Joerg Mayer jmayer at loplof.de
Mon Dec 31 03:57:43 EST 2007


On Mon, Dec 31, 2007 at 08:15:17AM +0100, Garry wrote:
> Andy Dills wrote:
> > On Sat, 29 Dec 2007, Michael Smith wrote:
> > 
> >> Hello All:
> >>
> >> Is it possible to have a scenario where traffic coming in to a server  
> >> on either port 443 or port 80 is sent to the inside host only on port  
> >> 443?  Something like:
> >>
> >> static (inside,outside) tcp x.x.x.x https 192.168.1.1 https
> >> static (inside,outside) tcp x.x.x.x http 192.168.1.1 https
> >>
> >> The above commands don't work because a previous entry is seen when  
> >> trying to add the second so I'm curious if anyone has gotten this  
> >> working and how?  This configuration is on a 5510 running 8.0(3).
> > 
> > You have to have one-to-one correspondence, the IP/port outside/inside 
> > addresses cannot have multiple static bindings. Otherwise, the ASA wont 
> > know which rule to use on the reply packets.
> 
> I was burned by this in a customer setup, too ... kinda sucks that the
> shining, new ASA isn't able to do what even simple iptables in Linux
> (among others, INCLUDING the regular router IOS) can manage ... after
> all, the firewall does use flows already to identify whether a packet
> may return through the firewall ...
> 
> I just hope Cisco gets to work soon to clean up some of the "white
> spots" still left in the ASA IOS ... e.g., route-maps are implemented,
> but only half ... I have at least two customers waiting for the ability
> to do decent policy routing on the ASA without having to put another
> router in front of it ...

Well, the PIX/ASA only supports PAT from higher security to lower
security interface.
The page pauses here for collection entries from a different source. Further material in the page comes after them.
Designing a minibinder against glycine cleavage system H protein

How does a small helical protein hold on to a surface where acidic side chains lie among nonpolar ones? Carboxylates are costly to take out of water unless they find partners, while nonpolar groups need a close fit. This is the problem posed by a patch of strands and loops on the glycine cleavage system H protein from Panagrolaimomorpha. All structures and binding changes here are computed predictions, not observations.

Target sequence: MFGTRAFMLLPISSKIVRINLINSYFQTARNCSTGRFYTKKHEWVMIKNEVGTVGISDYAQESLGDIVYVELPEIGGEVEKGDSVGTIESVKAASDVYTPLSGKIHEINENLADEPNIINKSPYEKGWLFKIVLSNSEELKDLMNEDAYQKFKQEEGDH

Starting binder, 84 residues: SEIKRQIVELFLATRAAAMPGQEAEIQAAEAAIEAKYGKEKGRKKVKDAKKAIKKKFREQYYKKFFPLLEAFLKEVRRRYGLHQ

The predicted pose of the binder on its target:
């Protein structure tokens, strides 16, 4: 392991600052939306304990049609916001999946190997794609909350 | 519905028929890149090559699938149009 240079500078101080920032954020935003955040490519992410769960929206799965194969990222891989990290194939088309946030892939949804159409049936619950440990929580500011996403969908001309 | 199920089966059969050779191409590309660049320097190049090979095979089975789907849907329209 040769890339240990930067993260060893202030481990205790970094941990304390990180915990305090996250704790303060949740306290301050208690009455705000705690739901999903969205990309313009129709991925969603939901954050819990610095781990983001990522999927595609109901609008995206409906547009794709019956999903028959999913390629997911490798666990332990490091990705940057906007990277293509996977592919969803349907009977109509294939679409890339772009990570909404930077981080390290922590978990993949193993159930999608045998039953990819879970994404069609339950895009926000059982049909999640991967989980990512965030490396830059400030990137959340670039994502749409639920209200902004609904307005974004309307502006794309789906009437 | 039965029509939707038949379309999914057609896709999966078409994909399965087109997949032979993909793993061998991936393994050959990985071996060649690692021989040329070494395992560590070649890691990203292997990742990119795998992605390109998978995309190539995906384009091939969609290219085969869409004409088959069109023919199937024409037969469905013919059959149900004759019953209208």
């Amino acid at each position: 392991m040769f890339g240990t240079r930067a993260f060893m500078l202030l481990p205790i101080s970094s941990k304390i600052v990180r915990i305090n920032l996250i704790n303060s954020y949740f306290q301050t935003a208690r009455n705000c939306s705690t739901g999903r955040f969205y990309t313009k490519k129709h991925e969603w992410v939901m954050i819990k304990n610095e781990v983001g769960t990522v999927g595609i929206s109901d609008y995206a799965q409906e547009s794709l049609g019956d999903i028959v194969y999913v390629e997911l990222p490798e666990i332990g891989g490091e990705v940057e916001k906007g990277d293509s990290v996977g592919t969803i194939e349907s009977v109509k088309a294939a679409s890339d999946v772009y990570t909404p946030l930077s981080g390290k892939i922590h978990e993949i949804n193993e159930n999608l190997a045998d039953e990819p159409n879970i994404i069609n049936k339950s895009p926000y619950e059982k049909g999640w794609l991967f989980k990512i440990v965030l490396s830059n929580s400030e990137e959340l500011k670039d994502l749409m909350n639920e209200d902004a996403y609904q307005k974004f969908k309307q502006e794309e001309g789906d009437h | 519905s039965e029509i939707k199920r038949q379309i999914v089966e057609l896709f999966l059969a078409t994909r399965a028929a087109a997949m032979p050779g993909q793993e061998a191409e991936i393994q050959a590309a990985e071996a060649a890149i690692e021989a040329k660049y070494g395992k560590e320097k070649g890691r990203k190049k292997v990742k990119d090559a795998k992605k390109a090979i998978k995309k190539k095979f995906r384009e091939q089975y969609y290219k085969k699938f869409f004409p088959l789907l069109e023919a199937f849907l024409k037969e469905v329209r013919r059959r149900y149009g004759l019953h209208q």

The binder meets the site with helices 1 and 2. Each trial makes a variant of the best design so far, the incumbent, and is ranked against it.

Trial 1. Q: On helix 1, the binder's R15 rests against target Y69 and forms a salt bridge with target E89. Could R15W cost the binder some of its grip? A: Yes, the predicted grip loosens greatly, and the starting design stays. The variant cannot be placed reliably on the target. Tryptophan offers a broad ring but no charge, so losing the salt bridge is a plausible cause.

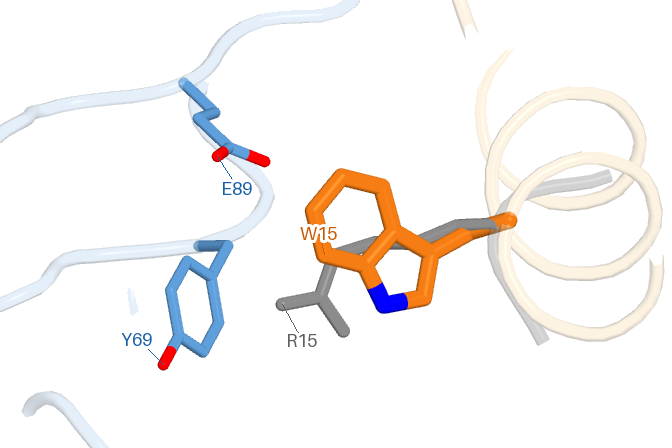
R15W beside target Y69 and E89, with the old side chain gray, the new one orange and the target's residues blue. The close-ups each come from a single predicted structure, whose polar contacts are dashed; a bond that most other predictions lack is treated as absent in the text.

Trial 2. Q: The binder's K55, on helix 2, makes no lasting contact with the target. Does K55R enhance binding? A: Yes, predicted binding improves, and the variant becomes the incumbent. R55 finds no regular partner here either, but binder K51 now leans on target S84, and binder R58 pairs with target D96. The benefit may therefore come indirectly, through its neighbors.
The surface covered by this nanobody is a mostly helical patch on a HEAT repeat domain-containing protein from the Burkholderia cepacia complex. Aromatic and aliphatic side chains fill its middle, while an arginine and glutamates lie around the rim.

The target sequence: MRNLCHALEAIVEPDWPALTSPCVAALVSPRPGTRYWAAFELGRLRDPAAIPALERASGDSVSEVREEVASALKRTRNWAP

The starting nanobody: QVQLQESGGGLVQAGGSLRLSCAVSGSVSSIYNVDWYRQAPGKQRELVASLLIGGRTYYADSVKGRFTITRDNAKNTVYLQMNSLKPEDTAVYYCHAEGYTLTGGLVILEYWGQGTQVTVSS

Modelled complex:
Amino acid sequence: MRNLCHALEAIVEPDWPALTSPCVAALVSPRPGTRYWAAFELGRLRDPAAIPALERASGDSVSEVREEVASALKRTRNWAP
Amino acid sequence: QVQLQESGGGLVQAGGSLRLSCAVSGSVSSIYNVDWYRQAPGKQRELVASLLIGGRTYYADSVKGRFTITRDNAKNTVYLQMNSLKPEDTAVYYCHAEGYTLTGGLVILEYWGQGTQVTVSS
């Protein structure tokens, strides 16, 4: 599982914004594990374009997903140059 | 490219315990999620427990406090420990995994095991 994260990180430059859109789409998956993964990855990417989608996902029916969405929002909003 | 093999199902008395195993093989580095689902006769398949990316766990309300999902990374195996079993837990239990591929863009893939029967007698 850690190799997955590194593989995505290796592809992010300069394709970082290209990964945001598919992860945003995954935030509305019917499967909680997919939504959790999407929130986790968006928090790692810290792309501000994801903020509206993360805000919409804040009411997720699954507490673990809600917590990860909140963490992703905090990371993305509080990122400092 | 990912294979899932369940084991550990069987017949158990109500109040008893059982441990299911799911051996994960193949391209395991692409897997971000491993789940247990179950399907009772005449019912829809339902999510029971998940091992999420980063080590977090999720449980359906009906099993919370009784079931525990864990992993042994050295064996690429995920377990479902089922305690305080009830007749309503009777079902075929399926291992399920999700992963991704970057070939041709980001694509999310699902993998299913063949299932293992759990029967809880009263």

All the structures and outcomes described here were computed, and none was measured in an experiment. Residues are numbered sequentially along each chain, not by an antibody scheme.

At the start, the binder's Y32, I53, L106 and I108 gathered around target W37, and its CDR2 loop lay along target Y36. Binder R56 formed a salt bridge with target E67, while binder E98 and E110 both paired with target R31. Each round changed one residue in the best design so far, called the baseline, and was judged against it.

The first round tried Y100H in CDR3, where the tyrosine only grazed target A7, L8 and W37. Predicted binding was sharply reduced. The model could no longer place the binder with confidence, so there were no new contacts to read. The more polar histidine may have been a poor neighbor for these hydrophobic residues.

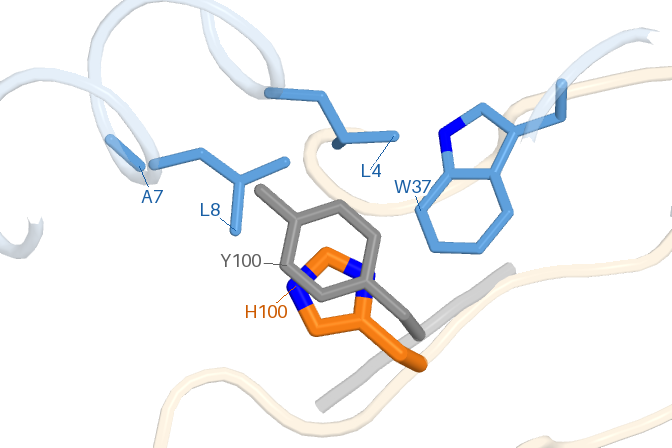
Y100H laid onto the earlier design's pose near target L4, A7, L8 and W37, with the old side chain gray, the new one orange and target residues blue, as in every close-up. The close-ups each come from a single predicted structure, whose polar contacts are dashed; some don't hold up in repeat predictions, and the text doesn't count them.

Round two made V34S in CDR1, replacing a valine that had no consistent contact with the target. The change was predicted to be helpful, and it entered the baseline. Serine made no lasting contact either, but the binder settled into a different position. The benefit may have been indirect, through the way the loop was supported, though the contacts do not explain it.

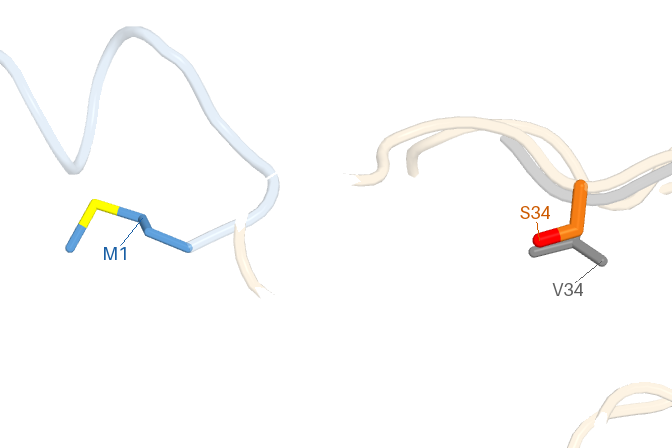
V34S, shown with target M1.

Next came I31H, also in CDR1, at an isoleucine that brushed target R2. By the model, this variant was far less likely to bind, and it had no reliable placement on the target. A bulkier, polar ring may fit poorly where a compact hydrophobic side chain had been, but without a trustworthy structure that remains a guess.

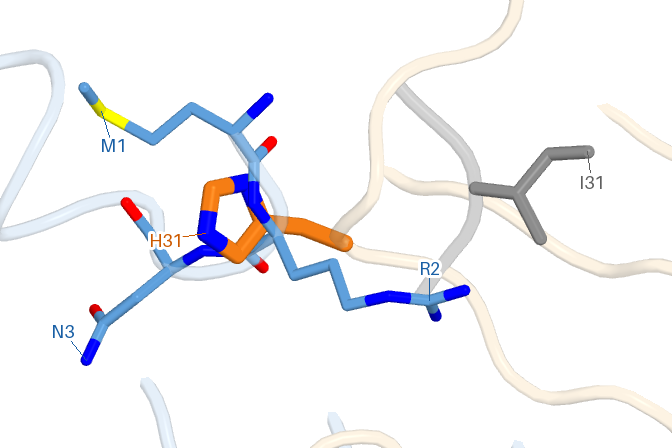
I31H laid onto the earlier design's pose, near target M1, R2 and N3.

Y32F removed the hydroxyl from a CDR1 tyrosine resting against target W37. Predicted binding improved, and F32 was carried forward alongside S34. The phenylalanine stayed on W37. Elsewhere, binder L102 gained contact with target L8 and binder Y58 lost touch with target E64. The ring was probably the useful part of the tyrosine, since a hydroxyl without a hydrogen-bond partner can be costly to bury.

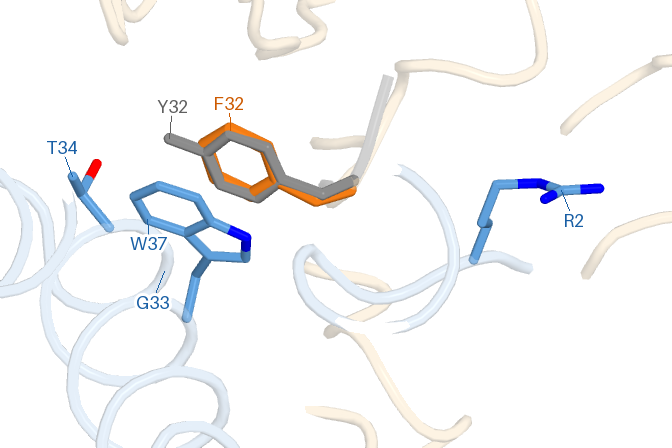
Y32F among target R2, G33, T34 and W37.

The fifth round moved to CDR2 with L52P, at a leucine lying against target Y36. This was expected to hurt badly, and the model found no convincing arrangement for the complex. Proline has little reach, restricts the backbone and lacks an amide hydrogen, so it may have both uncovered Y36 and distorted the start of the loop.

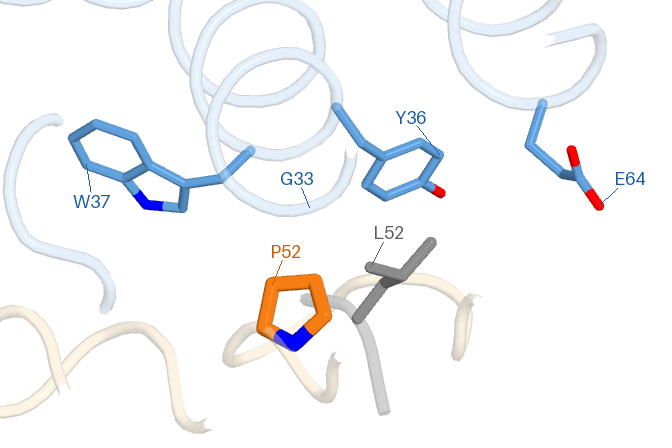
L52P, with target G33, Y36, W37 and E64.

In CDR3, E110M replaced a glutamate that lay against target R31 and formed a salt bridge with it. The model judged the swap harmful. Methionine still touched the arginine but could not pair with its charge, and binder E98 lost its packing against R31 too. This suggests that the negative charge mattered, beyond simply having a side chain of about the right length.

You are looking for PAT in the opposite direction
(because that's what this requirement ends up to be).

 Ciao
     Joerg
-- 
Joerg Mayer                                           <jmayer at loplof.de>
We are stuck with technology when what we really want is just stuff that
works. Some say that should read Microsoft instead of technology.